- [WHAT THE EXERCISE ASKS]: From the data below, copy exactly the lines that lie between the one holding "The target is" and the one holding "Here is the", including both, and nothing more.

- [SUPPLIED DATA]:
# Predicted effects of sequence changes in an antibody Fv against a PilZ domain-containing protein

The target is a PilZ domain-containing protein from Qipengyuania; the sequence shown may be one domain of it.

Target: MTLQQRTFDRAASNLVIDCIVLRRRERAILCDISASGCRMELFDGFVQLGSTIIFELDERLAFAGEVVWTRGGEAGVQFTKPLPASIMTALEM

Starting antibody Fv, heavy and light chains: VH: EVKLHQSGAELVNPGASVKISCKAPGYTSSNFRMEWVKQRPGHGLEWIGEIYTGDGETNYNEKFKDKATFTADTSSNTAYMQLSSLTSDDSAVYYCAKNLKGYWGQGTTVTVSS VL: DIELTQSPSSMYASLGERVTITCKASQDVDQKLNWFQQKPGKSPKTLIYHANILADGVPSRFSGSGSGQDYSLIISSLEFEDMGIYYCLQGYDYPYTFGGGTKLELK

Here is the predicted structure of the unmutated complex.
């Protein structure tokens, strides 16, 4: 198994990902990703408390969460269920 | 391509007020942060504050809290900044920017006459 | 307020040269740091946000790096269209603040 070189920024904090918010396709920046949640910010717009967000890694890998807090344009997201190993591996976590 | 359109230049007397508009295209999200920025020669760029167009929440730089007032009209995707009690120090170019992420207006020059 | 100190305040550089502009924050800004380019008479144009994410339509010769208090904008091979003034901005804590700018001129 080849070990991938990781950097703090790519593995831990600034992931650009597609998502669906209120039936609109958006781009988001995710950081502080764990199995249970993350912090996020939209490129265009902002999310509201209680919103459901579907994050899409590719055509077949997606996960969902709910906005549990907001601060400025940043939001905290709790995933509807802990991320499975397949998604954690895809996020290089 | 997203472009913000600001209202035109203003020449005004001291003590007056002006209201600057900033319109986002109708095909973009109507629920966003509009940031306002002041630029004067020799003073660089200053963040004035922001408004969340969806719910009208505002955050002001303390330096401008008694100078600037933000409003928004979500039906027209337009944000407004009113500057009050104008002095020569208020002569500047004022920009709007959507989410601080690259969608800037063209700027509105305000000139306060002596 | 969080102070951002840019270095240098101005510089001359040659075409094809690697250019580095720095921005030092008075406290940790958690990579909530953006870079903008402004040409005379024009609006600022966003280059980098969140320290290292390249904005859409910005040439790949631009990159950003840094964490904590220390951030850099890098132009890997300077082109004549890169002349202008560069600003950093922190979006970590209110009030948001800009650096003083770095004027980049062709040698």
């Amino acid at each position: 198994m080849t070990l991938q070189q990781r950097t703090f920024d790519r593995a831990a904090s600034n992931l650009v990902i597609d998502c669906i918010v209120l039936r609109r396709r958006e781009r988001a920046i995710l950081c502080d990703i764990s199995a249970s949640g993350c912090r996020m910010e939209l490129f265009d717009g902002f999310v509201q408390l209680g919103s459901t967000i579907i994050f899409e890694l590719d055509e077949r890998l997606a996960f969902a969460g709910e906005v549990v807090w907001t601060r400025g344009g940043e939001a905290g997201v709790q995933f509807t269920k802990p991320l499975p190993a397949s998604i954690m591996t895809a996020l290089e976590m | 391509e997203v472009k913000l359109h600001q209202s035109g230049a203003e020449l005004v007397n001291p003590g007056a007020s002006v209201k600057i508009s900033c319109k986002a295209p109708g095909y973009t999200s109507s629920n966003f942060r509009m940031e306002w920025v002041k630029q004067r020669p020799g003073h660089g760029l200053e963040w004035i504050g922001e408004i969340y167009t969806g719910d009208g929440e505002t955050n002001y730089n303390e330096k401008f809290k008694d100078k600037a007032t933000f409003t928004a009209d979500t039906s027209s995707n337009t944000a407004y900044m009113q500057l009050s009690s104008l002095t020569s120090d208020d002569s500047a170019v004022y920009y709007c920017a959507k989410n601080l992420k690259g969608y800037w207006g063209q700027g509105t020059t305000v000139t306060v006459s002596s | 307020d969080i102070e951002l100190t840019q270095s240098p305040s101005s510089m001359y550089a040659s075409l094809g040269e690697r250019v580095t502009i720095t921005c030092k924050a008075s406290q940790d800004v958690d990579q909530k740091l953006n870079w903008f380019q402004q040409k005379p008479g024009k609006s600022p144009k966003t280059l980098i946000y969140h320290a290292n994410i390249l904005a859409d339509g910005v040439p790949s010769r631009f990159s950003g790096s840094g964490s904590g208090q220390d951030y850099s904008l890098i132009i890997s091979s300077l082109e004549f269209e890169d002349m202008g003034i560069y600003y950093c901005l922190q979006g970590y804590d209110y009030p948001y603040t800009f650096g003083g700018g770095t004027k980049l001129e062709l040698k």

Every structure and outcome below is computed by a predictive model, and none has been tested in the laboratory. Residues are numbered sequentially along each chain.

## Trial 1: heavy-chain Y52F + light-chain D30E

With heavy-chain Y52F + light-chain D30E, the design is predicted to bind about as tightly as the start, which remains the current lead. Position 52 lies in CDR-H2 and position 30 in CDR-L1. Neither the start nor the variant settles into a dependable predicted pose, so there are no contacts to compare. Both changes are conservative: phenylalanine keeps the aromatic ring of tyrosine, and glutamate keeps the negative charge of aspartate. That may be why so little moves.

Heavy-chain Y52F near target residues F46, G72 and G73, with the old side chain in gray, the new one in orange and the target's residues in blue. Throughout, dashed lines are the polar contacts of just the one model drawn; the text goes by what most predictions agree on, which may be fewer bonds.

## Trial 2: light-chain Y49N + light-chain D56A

- [RESPONSE]:
The target is a PilZ domain-containing protein from Qipengyuania; the sequence shown may be one domain of it.

Target: MTLQQRTFDRAASNLVIDCIVLRRRERAILCDISASGCRMELFDGFVQLGSTIIFELDERLAFAGEVVWTRGGEAGVQFTKPLPASIMTALEM

Starting antibody Fv, heavy and light chains: VH: EVKLHQSGAELVNPGASVKISCKAPGYTSSNFRMEWVKQRPGHGLEWIGEIYTGDGETNYNEKFKDKATFTADTSSNTAYMQLSSLTSDDSAVYYCAKNLKGYWGQGTTVTVSS VL: DIELTQSPSSMYASLGERVTITCKASQDVDQKLNWFQQKPGKSPKTLIYHANILADGVPSRFSGSGSGQDYSLIISSLEFEDMGIYYCLQGYDYPYTFGGGTKLELK

Here is the predicted structure of the unmutated complex.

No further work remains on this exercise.